> _PROBLEM REQUIREMENTS_
Nothing is needed except the lines below that run from the one with "# Nanobody variants" through the one with "Predicted complex (target, then", repeated exactly.

> _MATERIAL FOR THIS EXERCISE_

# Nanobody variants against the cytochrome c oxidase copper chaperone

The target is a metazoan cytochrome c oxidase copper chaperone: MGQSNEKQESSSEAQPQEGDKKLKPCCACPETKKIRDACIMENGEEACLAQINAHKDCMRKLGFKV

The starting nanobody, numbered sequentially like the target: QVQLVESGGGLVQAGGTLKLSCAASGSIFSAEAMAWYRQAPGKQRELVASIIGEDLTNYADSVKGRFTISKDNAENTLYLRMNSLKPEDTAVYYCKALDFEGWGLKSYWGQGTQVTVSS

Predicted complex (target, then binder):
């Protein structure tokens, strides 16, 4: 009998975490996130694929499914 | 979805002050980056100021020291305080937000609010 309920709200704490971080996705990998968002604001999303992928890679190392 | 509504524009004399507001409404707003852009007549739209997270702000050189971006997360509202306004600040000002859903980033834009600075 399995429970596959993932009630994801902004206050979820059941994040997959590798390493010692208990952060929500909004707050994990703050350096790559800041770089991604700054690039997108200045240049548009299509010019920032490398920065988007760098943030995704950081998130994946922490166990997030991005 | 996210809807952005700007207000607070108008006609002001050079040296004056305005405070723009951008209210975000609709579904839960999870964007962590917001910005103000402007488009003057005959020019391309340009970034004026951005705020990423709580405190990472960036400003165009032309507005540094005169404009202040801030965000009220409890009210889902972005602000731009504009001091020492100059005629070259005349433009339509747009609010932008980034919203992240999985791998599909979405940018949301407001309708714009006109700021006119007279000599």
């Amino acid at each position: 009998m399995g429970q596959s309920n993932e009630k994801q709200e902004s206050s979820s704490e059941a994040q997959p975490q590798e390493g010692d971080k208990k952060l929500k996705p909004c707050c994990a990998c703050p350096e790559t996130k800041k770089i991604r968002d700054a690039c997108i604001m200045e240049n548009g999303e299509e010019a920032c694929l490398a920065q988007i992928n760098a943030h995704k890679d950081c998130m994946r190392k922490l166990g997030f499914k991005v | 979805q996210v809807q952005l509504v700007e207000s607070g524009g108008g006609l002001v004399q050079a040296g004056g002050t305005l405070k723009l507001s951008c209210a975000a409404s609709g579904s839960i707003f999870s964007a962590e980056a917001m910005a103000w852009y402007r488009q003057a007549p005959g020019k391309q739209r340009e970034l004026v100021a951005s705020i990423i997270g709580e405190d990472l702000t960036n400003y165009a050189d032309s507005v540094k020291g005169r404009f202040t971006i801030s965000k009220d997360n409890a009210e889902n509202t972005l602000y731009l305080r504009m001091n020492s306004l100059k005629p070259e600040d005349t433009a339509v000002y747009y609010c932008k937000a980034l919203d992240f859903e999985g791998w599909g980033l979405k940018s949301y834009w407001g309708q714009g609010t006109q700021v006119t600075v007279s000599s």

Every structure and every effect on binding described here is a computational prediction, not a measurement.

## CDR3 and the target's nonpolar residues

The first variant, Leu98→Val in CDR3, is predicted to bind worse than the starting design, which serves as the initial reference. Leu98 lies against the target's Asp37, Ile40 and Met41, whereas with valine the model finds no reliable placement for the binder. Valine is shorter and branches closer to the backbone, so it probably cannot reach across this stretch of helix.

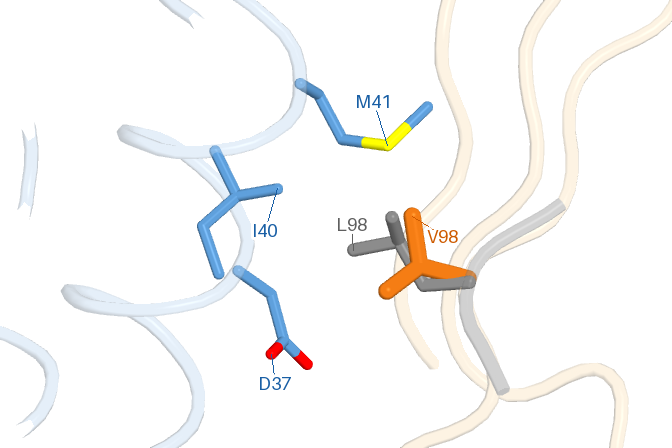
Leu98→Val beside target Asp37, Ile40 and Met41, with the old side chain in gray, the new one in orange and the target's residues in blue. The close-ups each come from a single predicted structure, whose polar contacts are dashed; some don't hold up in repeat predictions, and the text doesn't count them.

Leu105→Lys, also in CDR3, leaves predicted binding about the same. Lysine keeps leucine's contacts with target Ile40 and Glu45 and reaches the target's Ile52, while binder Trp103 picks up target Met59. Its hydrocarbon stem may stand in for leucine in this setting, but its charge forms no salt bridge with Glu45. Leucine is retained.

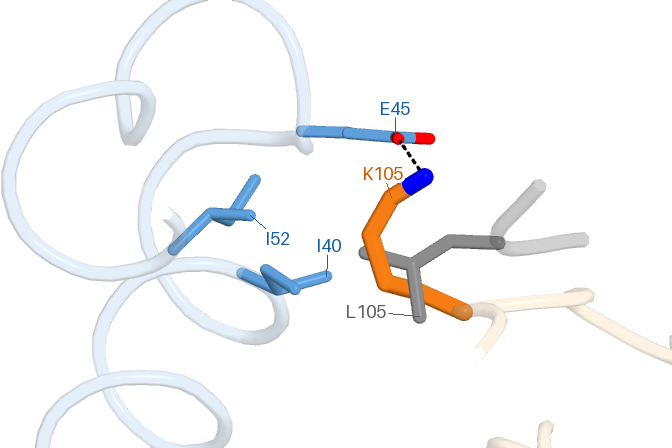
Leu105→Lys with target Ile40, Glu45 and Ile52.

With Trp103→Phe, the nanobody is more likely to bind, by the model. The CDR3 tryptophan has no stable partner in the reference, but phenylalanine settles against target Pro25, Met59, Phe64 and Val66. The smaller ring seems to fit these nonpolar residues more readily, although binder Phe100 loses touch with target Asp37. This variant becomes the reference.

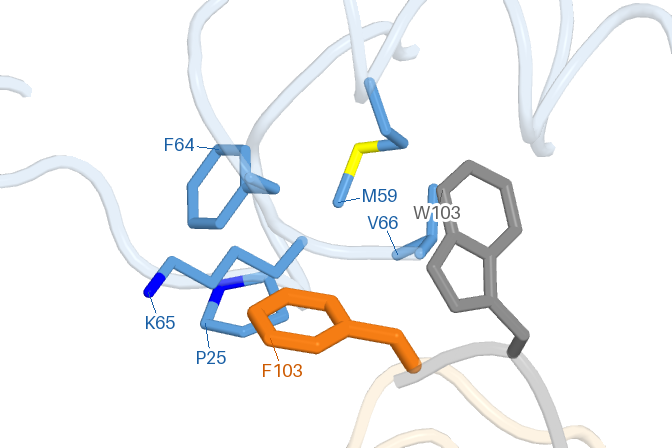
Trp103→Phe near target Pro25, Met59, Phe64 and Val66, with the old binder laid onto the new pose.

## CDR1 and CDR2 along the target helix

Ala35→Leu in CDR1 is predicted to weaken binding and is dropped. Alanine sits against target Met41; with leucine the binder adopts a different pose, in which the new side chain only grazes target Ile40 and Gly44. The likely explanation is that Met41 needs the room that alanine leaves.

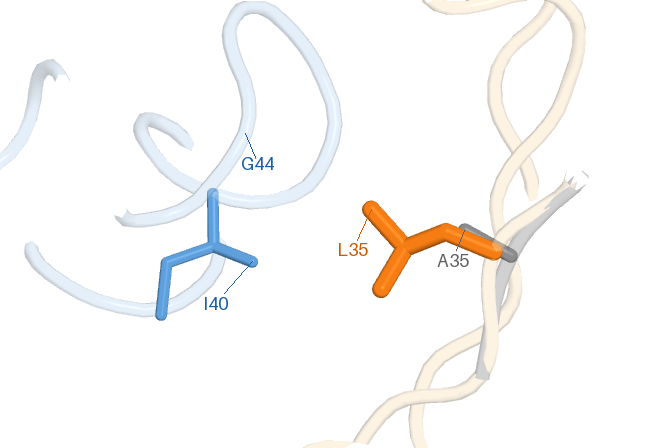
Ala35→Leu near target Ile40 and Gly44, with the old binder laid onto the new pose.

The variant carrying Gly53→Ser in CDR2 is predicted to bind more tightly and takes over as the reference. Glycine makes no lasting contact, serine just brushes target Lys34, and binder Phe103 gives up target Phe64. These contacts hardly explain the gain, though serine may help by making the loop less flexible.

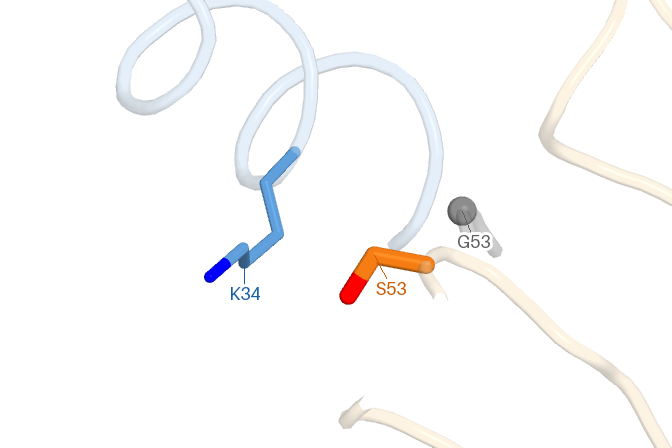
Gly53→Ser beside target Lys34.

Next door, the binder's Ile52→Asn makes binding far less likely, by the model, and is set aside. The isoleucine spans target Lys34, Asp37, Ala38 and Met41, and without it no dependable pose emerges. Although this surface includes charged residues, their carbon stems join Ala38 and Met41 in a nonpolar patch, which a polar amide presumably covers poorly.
* * *
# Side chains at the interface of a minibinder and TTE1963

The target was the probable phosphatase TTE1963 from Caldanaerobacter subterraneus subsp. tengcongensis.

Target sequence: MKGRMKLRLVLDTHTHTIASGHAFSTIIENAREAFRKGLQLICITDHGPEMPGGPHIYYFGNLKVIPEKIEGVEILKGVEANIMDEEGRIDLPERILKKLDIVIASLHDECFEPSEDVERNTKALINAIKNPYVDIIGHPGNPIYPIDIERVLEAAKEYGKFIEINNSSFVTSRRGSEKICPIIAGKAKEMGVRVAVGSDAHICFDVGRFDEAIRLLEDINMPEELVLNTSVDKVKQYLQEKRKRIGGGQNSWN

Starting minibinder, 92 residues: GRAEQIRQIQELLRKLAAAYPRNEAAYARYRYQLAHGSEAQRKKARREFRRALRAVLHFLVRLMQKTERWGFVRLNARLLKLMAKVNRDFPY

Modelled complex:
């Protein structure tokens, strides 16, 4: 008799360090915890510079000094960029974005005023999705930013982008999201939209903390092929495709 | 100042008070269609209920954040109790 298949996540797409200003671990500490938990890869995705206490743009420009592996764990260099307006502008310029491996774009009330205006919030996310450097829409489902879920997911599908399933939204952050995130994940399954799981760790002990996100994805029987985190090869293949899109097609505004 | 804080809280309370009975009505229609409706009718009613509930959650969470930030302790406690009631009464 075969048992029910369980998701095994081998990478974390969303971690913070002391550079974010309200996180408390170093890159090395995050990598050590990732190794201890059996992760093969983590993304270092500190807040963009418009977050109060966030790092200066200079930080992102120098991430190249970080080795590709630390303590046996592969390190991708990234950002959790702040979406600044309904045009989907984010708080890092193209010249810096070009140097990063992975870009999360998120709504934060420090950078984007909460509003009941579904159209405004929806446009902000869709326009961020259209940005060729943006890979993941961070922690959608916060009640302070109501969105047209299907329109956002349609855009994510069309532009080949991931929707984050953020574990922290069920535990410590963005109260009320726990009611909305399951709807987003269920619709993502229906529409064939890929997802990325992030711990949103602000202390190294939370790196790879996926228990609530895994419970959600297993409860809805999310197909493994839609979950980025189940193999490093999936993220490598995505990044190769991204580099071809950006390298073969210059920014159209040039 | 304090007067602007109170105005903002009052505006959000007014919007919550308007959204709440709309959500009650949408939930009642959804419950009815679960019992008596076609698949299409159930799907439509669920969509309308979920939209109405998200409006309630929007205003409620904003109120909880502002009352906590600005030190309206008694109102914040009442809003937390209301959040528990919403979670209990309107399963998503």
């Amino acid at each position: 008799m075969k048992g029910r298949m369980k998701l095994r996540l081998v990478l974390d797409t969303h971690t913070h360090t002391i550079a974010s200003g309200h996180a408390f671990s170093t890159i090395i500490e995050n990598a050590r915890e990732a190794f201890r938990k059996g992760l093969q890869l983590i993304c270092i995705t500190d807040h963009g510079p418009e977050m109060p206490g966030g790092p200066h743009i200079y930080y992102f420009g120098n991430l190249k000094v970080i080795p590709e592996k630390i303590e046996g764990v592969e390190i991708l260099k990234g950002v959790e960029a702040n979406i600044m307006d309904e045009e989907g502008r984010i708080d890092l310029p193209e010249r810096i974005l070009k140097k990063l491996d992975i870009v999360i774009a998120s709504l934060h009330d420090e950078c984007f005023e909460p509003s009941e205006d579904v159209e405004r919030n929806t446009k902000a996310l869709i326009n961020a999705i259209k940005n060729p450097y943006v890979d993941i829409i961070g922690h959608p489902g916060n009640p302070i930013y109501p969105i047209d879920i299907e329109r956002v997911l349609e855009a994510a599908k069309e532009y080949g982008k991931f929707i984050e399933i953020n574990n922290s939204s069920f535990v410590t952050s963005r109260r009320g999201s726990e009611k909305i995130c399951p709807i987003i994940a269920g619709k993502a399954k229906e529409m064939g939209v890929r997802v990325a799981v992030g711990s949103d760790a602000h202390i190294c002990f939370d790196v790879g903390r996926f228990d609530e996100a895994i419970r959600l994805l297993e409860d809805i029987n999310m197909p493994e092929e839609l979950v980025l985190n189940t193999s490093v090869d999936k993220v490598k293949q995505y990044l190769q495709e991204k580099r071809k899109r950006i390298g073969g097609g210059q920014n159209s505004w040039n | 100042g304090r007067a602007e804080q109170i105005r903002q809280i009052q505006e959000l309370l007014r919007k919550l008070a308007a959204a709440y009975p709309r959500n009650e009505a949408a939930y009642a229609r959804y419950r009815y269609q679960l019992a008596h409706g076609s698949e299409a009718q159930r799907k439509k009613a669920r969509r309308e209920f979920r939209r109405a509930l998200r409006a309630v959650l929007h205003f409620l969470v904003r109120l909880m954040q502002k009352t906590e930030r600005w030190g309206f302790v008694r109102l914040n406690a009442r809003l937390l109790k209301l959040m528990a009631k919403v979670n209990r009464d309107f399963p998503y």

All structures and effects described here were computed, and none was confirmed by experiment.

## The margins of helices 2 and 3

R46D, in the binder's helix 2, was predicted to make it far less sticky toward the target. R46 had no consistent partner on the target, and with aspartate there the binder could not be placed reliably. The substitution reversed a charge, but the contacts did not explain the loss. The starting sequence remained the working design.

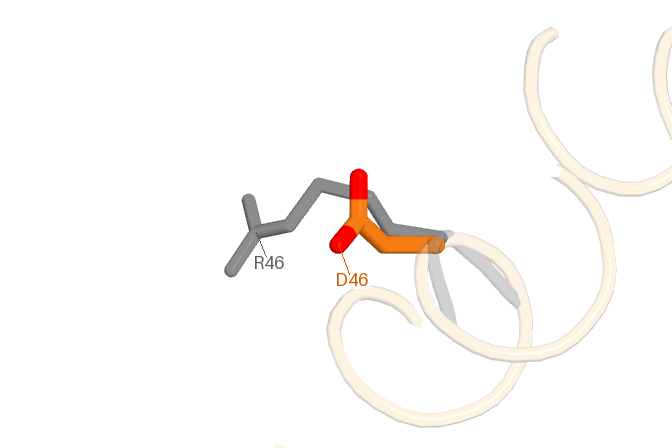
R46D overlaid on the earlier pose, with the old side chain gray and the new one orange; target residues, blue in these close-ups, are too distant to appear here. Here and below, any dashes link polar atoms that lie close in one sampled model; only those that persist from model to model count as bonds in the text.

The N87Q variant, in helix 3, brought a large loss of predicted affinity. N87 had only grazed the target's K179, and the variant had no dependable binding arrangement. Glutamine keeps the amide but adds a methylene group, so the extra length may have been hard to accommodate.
---
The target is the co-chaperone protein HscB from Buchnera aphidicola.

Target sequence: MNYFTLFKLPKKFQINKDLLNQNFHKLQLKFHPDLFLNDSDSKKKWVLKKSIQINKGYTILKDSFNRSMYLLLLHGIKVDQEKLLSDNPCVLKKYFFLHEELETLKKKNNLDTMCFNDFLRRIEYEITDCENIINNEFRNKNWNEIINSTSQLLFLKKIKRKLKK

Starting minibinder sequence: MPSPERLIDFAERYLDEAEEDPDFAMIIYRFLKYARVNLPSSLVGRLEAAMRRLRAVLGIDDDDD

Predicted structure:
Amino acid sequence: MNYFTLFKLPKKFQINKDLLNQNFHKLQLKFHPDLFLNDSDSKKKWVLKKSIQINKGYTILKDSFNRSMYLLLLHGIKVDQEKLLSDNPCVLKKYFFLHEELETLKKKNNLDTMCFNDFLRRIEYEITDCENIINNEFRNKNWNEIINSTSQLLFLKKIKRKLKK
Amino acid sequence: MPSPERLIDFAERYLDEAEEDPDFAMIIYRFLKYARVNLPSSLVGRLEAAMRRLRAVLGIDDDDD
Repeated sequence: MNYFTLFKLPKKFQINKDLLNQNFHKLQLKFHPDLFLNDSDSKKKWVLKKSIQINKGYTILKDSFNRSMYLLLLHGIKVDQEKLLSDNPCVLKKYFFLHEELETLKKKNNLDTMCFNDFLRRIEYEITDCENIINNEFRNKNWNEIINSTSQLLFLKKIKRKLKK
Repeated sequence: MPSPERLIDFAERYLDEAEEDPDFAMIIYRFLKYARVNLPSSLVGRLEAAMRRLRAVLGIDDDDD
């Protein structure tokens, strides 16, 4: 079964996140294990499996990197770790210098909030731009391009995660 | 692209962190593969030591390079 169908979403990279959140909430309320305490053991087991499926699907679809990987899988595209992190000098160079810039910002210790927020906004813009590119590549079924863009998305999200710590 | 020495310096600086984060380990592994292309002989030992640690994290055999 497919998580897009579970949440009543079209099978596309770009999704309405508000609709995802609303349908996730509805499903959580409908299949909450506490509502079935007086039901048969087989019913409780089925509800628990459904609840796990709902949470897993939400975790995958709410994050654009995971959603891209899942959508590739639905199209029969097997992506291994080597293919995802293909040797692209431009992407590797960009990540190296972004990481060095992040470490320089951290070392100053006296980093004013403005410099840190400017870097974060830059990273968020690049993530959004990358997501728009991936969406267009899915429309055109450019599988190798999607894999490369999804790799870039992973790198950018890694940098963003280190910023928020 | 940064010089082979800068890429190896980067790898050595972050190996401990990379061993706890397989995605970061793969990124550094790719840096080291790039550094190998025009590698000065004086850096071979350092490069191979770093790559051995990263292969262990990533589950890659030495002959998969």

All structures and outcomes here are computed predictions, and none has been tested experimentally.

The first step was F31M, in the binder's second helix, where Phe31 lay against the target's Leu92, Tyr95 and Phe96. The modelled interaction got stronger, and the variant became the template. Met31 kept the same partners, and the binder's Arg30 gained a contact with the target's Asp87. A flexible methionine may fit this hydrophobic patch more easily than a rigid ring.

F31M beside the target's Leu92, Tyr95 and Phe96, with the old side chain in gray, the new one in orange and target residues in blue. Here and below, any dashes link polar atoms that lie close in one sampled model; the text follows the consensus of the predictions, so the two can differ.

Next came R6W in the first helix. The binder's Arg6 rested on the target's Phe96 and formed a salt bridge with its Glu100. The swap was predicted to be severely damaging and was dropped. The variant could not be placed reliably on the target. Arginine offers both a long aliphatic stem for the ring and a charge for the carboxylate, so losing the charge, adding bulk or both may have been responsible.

> _TASK RESPONSE_
# Nanobody variants against the cytochrome c oxidase copper chaperone

The target is a metazoan cytochrome c oxidase copper chaperone: MGQSNEKQESSSEAQPQEGDKKLKPCCACPETKKIRDACIMENGEEACLAQINAHKDCMRKLGFKV

The starting nanobody, numbered sequentially like the target: QVQLVESGGGLVQAGGTLKLSCAASGSIFSAEAMAWYRQAPGKQRELVASIIGEDLTNYADSVKGRFTISKDNAENTLYLRMNSLKPEDTAVYYCKALDFEGWGLKSYWGQGTQVTVSS

Predicted complex (target, then binder):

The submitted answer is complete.